Jeśli chodzi o starsze krzewy, to cięcie należy przeprowadzać regularnie od IV roku uprawy. Wyróżniamy trzy terminy na wykonanie tego zabiegu:
- po zbiorach - w sierpniu;
- jesienią - w listopadzie;
- zimą - w lutym.
Możemy ewentualnie wykonać cięcie na początku marca, jednak przed rozwinięciem pąków kwiatowych. Jeśli zrobimy to później, to roślina zacznie zrzucać pąki, przez co nie doczekamy się obfitych plonów.
PRZECZYTAJ RÓWNIEŻ: Kolorowe marchewki - najważniejsze zasady siewu i uprawy
W przypadku młodych krzewów skracamy wszystkie pędy dość silnie nad ziemią, a dokładniej nad 3 albo 4 pąkiem. Dzięki temu zabiegowi otrzymamy czarną porzeczkę złożoną z 3,4 gałęzi, których długość wynosi około 50 cm.

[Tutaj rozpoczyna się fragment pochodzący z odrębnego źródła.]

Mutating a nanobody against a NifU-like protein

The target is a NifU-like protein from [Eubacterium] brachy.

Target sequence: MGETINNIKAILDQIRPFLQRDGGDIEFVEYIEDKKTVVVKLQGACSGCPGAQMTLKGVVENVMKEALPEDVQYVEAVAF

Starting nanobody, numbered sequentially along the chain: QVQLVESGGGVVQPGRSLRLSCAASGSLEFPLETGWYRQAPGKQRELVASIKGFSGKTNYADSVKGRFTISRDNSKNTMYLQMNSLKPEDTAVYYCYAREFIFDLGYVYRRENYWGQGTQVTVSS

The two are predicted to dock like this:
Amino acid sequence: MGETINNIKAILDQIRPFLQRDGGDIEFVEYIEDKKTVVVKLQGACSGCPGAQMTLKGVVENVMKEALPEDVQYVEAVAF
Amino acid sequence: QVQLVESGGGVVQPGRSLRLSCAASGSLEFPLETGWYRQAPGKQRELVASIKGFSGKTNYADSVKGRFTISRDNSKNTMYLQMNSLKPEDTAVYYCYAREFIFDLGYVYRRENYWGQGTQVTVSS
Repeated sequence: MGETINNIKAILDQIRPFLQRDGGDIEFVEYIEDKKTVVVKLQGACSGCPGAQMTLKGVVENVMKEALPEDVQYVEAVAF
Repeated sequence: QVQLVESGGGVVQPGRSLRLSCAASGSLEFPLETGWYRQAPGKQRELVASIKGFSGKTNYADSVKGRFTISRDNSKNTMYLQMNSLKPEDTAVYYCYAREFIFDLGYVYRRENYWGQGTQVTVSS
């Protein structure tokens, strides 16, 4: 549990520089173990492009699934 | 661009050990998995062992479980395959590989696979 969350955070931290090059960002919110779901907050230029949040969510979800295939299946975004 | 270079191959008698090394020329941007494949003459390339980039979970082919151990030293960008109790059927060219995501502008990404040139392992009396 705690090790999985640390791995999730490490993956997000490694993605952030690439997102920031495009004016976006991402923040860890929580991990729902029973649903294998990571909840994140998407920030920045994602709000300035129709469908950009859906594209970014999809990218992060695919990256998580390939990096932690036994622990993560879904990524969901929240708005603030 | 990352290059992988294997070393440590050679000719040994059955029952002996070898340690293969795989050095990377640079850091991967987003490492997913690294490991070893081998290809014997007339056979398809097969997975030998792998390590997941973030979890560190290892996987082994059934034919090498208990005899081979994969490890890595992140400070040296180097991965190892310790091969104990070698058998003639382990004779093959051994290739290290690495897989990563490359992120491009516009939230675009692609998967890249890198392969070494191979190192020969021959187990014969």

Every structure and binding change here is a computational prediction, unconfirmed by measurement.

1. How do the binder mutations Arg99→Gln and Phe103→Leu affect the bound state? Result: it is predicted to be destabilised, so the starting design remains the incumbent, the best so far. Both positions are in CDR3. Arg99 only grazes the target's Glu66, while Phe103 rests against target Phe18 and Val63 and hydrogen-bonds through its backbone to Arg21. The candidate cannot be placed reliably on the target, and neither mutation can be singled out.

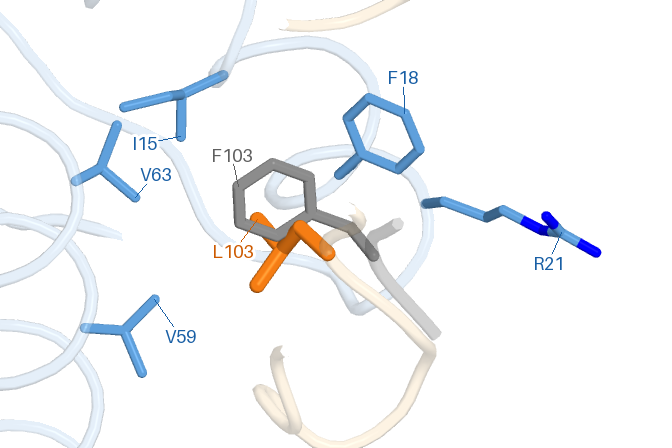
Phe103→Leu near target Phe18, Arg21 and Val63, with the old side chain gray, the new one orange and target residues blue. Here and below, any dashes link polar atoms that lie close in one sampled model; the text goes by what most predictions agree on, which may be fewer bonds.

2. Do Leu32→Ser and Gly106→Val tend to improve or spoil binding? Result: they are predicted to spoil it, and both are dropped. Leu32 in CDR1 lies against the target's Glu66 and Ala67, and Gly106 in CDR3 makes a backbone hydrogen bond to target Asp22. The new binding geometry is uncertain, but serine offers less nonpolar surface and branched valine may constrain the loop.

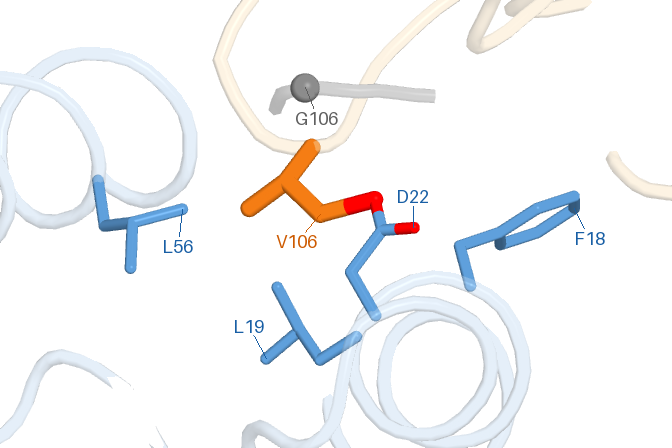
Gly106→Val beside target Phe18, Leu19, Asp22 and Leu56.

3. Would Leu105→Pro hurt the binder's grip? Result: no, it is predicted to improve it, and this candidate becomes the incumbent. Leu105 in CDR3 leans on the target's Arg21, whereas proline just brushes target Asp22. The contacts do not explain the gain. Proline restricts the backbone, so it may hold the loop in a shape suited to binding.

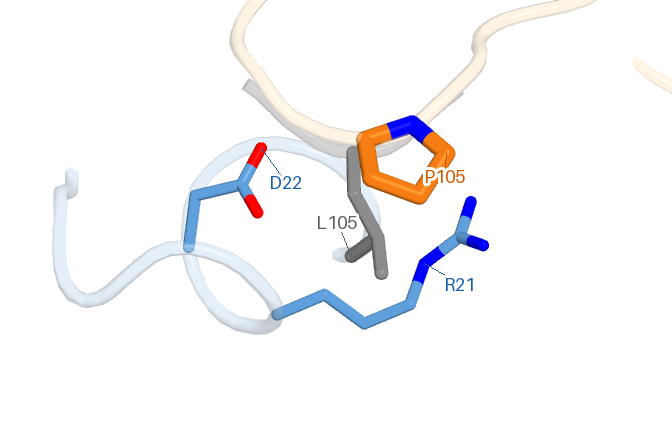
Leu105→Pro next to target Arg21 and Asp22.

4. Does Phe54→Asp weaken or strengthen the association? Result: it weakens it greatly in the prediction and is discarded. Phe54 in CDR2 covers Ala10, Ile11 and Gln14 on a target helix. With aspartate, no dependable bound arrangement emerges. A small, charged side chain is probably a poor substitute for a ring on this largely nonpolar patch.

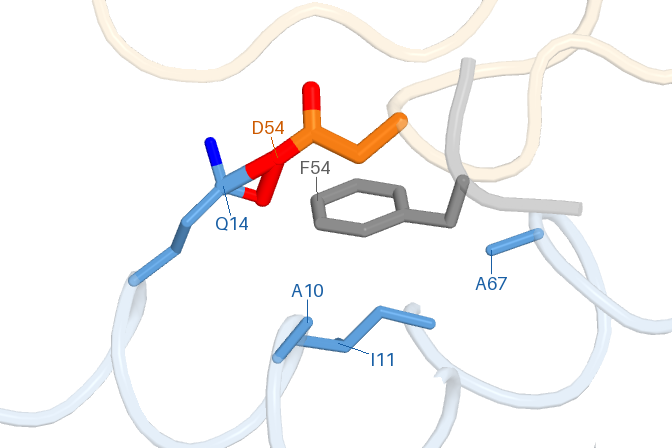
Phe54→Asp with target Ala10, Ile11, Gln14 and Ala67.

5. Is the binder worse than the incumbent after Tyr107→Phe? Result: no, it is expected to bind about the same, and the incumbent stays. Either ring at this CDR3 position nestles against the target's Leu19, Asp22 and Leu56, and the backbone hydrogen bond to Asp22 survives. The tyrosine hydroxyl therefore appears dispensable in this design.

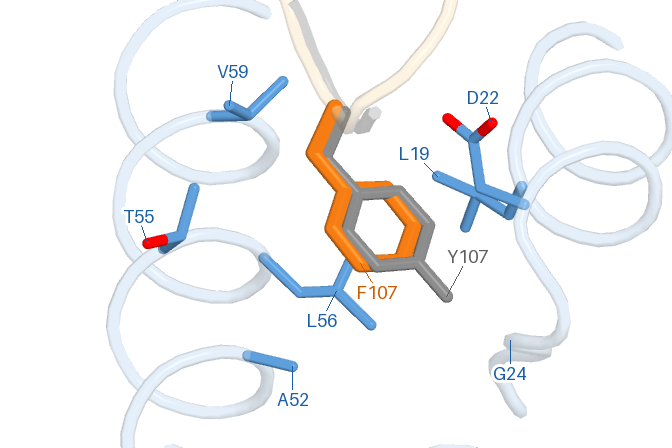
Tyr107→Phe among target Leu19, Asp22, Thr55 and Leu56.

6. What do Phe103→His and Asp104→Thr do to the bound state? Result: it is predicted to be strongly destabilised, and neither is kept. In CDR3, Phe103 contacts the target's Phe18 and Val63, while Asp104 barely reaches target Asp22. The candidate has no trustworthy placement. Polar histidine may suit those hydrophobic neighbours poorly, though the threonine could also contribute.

Nieco inaczej sytuacja wygląda u tych starszych roślin, które mają chociaż 4 lata. Usuwamy najstarsze, zdrewniałe gałęzie, ograniczające wzrost tych młodych. Pozbywamy się również uszkodzonych, chorych i słabych części po to, aby krzew nie tracił energii na regenerację.
U starszych, czarnych porzeczek zostawiamy 1 albo 2 oczka nad pąkiem. Dzięki takiej technice zagwarantujemy okazowi najlepsze owocowanie.
Wiele osób zastanawia się, kiedy zacząć nawozić czarną porzeczkę. Z tym zabiegiem musimy poczekać do wczesnej wiosny. Najlepiej zrobić to w marcu lub nawet na początku kwietnia.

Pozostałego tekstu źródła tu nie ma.